Pesan-pesan moral yang disampaikan secara konsisten membantu mengarahkan perilaku siswa menjadi lebih santun dan bertanggung jawab.Kultum berfungsi sebagai ‘pemanasan’ spiritual, sehingga saat shalat berjamaah dimulai, siswa MAN 1 Muara Enim sudah dalam kondisi hati yang tenang dan siap untuk khusyuk.
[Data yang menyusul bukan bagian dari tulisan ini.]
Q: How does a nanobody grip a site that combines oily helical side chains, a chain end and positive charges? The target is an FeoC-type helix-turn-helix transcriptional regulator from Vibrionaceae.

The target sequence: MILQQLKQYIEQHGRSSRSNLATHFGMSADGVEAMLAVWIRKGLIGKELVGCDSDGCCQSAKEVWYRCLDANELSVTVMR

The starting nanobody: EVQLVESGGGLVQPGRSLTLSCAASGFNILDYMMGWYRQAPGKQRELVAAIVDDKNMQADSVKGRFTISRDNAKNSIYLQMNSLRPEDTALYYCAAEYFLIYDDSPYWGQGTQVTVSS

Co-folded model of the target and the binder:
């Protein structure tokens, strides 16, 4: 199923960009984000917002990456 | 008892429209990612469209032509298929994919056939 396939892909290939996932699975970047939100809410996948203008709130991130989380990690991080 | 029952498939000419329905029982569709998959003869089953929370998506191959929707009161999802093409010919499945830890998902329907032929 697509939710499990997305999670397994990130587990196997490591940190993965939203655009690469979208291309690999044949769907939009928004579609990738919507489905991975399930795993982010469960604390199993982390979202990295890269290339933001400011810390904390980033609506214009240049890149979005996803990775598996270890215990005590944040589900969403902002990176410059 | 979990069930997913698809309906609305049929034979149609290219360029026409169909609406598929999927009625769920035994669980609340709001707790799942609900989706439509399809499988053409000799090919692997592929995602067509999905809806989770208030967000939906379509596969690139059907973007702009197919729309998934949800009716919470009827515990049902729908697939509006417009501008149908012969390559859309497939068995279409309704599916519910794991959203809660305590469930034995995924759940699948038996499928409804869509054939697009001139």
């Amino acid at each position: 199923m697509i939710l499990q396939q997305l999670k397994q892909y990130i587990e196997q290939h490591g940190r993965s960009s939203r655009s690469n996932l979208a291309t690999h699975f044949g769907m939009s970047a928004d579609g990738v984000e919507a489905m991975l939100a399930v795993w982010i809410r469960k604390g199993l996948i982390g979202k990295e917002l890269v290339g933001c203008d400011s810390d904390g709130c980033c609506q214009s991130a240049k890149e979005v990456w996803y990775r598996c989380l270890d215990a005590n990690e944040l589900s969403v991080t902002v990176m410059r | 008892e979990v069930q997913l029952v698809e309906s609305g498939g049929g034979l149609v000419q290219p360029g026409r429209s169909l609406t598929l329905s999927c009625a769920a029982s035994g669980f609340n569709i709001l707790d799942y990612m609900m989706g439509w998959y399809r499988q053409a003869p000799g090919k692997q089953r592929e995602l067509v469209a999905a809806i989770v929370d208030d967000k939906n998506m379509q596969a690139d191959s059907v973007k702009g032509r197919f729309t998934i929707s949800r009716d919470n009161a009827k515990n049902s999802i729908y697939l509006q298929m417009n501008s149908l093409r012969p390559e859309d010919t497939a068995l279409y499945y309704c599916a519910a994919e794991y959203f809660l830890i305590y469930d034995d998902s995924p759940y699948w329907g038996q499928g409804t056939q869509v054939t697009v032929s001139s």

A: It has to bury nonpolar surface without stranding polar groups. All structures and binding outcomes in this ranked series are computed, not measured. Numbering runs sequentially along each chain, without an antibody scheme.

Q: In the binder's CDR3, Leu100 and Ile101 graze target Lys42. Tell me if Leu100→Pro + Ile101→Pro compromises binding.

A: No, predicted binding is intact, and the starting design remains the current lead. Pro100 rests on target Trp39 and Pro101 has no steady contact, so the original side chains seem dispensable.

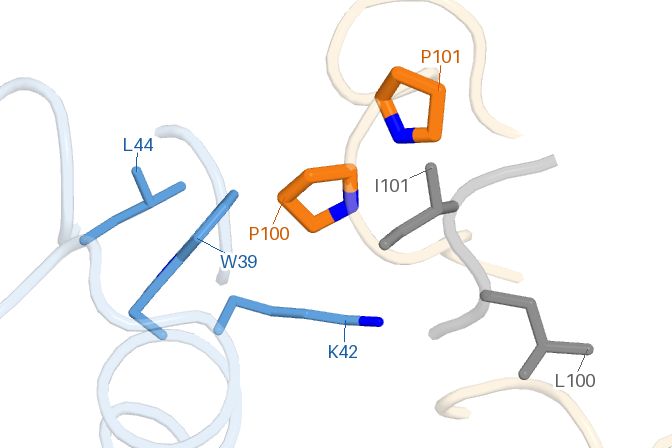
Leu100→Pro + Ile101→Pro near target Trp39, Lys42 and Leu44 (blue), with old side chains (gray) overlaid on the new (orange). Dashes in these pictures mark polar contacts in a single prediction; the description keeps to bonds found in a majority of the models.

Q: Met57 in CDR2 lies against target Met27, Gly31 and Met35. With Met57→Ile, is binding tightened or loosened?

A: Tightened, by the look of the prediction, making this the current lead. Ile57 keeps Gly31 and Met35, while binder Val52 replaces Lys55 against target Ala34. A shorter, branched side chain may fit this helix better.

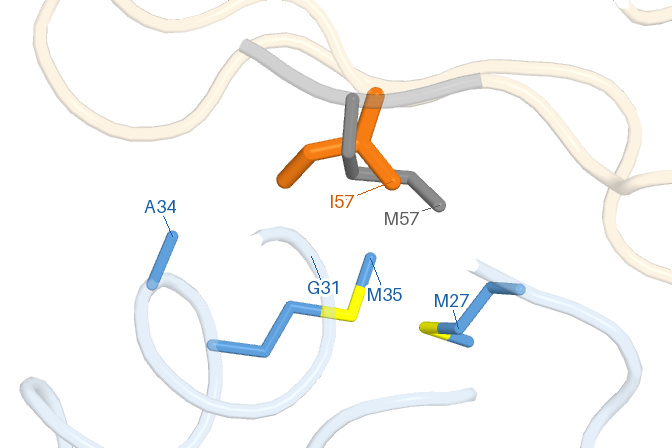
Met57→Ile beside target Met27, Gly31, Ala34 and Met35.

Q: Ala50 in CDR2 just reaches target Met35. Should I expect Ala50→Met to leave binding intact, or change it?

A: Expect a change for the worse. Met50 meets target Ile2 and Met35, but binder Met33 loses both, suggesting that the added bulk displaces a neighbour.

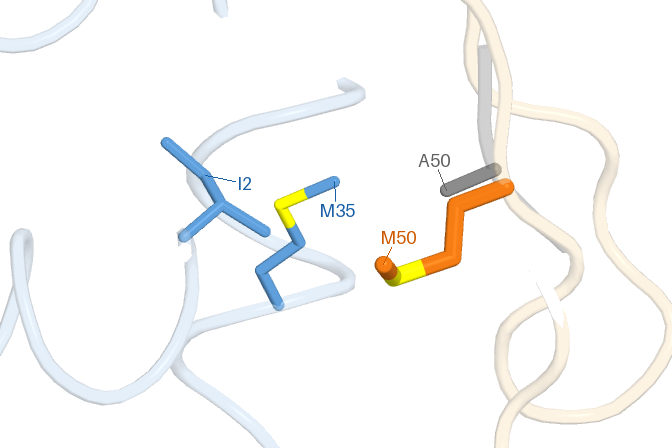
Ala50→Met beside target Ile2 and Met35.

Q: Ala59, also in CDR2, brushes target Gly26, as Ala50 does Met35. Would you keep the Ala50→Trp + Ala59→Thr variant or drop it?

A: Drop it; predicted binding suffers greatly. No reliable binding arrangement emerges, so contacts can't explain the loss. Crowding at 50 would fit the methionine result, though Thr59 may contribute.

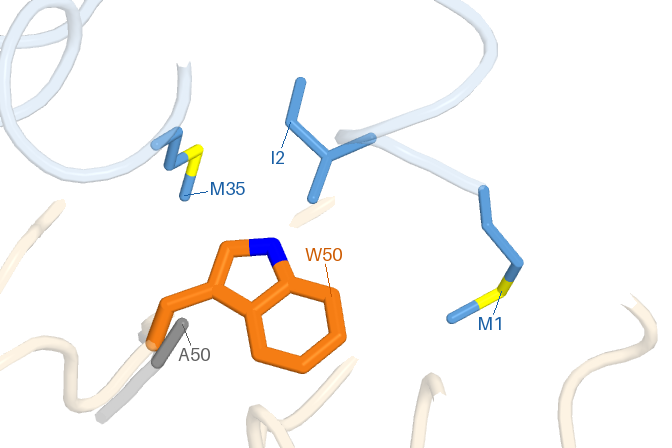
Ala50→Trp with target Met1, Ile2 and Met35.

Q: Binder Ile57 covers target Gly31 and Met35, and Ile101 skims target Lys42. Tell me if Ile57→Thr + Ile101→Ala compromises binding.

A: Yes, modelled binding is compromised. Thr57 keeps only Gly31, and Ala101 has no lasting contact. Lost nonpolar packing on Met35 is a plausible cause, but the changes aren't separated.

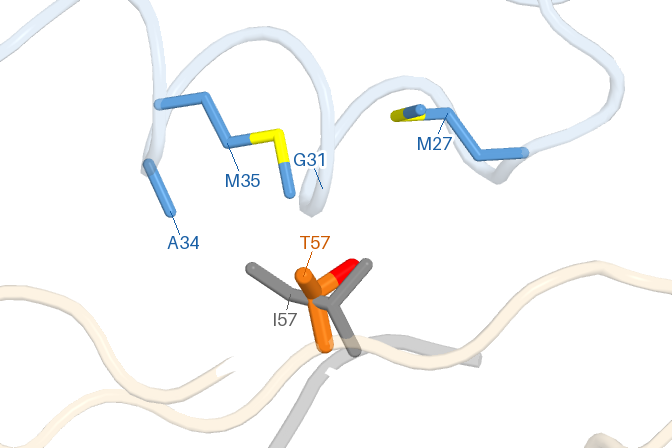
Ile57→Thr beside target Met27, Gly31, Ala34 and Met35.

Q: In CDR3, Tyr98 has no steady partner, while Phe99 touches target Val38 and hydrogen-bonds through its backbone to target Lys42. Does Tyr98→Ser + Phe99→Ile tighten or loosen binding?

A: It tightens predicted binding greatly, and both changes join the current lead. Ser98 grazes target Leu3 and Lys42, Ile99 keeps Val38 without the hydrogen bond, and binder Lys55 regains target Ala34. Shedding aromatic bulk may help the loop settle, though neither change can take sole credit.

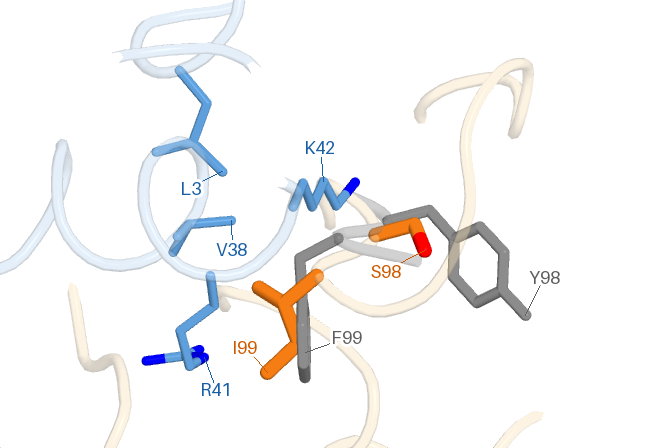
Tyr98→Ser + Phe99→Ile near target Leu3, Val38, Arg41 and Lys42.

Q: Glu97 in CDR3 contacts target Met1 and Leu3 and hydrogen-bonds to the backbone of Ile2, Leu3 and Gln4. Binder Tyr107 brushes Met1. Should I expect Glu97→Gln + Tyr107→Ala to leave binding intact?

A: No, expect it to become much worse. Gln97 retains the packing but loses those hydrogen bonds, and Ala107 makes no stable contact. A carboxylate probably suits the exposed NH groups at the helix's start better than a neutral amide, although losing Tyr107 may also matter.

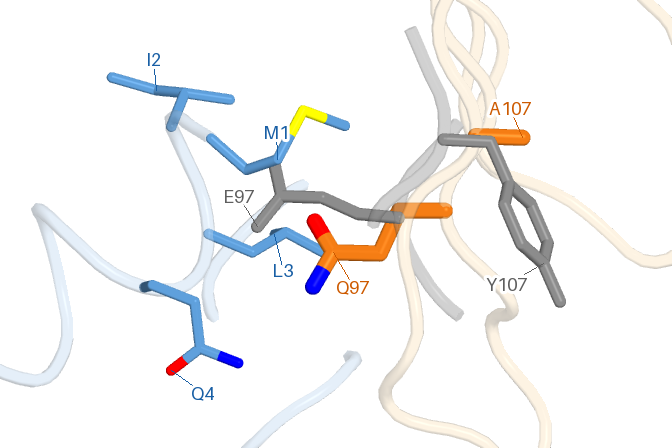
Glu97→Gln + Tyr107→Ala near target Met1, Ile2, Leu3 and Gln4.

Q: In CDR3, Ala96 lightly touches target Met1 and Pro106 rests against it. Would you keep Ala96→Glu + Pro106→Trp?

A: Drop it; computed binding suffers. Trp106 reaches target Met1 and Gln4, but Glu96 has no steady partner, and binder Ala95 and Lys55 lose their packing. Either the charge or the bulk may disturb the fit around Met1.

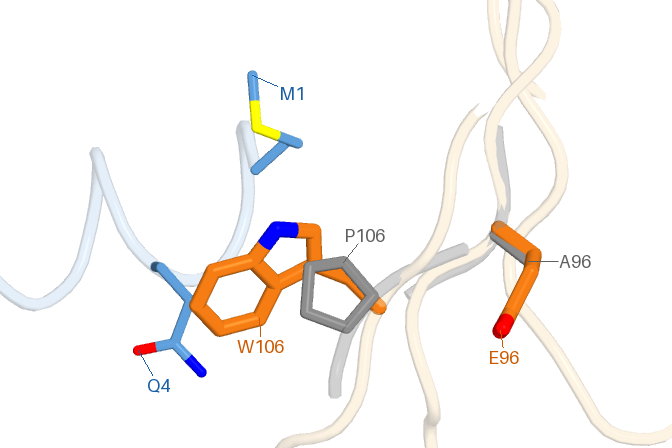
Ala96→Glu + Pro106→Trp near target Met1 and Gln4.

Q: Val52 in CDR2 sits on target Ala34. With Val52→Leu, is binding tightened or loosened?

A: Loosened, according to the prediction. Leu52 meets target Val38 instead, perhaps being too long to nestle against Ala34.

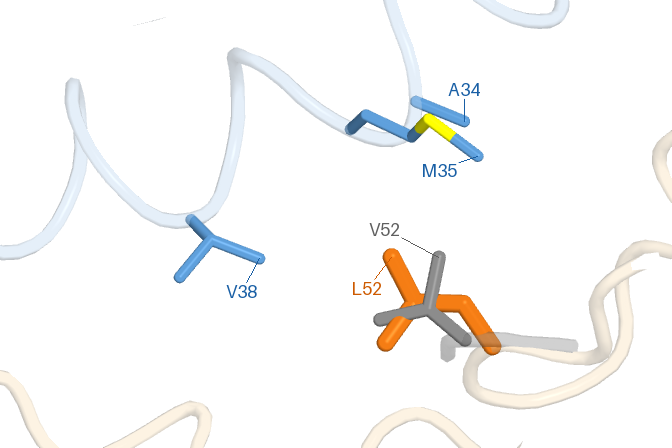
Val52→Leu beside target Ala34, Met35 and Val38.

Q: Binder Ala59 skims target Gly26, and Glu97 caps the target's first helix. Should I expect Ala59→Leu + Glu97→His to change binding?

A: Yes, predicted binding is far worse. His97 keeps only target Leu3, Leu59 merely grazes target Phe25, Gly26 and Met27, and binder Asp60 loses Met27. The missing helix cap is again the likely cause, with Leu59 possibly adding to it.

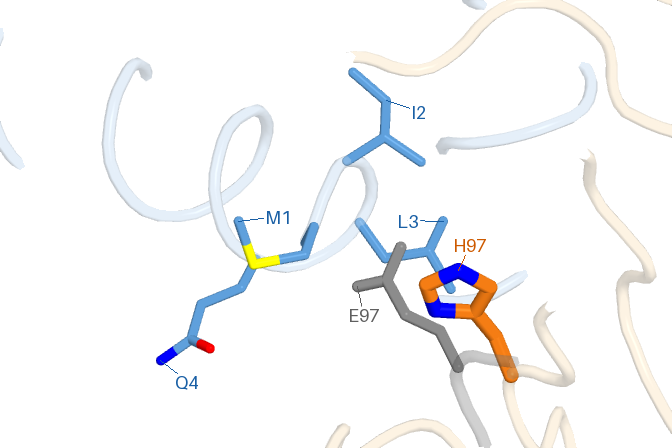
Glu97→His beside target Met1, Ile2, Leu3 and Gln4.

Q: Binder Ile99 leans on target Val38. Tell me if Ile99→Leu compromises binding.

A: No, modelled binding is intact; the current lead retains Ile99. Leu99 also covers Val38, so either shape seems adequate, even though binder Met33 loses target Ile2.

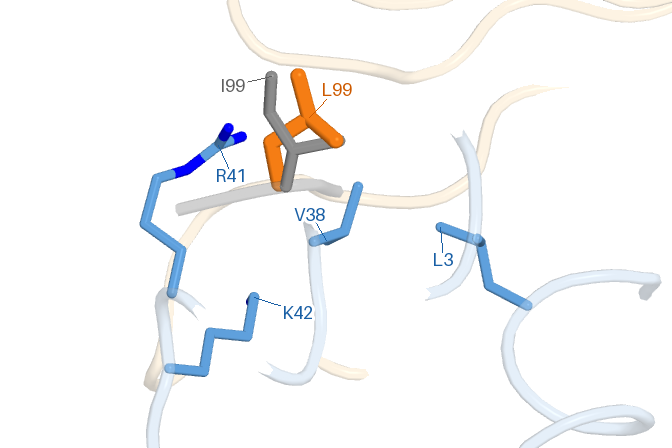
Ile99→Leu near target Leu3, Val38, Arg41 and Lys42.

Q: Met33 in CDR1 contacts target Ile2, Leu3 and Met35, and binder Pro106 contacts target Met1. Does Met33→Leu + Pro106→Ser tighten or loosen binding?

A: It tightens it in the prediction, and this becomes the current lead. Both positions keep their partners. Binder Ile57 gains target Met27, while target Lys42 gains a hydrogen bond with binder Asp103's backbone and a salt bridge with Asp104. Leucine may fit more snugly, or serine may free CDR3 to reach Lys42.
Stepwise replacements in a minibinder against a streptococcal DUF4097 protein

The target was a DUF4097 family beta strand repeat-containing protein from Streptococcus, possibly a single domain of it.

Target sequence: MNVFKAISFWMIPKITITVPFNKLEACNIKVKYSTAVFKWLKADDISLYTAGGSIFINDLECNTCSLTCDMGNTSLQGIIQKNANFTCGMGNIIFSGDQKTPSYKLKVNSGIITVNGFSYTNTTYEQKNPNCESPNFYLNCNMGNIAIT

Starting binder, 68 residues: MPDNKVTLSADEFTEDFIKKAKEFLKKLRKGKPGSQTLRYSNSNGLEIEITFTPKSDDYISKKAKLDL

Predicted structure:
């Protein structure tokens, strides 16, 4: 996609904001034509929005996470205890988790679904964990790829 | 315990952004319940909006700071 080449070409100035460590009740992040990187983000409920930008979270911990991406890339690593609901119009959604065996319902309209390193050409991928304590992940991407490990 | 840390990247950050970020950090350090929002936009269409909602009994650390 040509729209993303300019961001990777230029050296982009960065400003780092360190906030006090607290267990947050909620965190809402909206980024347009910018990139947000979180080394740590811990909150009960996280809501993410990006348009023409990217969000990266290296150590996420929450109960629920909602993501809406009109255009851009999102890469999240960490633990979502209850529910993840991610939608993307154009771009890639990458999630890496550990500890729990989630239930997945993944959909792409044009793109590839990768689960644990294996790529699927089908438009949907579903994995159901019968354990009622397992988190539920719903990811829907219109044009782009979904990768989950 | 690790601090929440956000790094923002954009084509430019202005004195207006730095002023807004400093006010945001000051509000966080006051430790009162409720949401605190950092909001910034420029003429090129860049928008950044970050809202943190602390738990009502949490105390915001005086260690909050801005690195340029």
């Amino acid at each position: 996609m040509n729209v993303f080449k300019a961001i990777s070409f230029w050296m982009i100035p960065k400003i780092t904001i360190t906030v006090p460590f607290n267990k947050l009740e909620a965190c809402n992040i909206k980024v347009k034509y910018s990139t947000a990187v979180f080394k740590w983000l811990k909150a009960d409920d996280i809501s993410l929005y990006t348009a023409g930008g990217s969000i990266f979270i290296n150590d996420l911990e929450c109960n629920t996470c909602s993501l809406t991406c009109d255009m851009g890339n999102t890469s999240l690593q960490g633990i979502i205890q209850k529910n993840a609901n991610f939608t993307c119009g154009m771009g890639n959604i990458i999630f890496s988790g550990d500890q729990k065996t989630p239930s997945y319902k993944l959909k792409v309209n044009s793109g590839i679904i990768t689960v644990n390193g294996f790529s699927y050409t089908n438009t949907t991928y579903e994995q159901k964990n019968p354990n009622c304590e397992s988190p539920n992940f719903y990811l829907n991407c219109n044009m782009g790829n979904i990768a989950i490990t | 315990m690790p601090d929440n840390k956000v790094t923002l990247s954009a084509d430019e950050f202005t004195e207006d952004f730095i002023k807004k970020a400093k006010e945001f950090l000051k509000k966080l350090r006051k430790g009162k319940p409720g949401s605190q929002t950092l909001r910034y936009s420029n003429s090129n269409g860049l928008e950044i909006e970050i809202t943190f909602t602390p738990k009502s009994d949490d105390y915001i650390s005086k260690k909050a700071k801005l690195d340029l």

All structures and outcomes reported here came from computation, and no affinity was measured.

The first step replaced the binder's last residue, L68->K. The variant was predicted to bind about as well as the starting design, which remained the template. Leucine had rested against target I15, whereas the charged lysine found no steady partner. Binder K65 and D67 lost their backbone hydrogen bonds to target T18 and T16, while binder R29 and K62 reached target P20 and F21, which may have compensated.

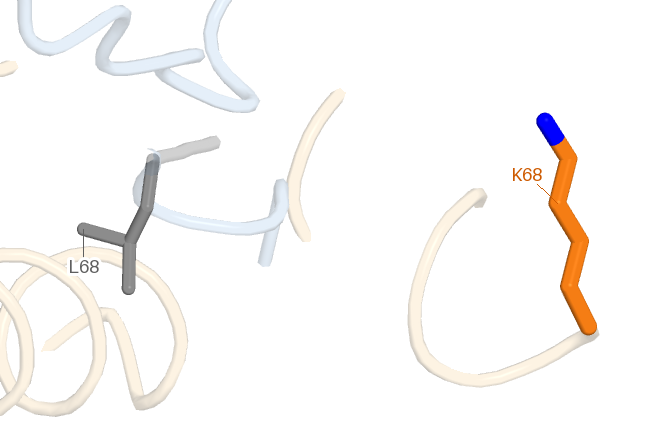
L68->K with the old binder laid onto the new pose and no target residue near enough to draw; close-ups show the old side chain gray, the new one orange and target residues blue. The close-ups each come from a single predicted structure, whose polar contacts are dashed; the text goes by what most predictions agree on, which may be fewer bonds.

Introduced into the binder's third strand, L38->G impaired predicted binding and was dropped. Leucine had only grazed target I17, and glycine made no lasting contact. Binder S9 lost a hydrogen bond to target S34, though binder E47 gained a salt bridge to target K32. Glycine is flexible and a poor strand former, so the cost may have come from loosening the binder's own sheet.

Dalam pengembangannya, MAN 1 Muara Enim juga mulai melibatkan siswa untuk tampil memberikan kultum di bawah bimbingan guru. Hal ini bertujuan untuk melatih kemampuan berbicara di depan umum dan rasa percaya diri siswa sejak dini. Melalui sinergi antara ibadah berjamaah dan penguatan wawasan agama, MAN terus berkomitmen mencetak generasi yang tidak hanya unggul secara intelektual, tetapi juga memiliki kedalaman spiritual dan akhlakul karimah yang kokoh.(Kmd).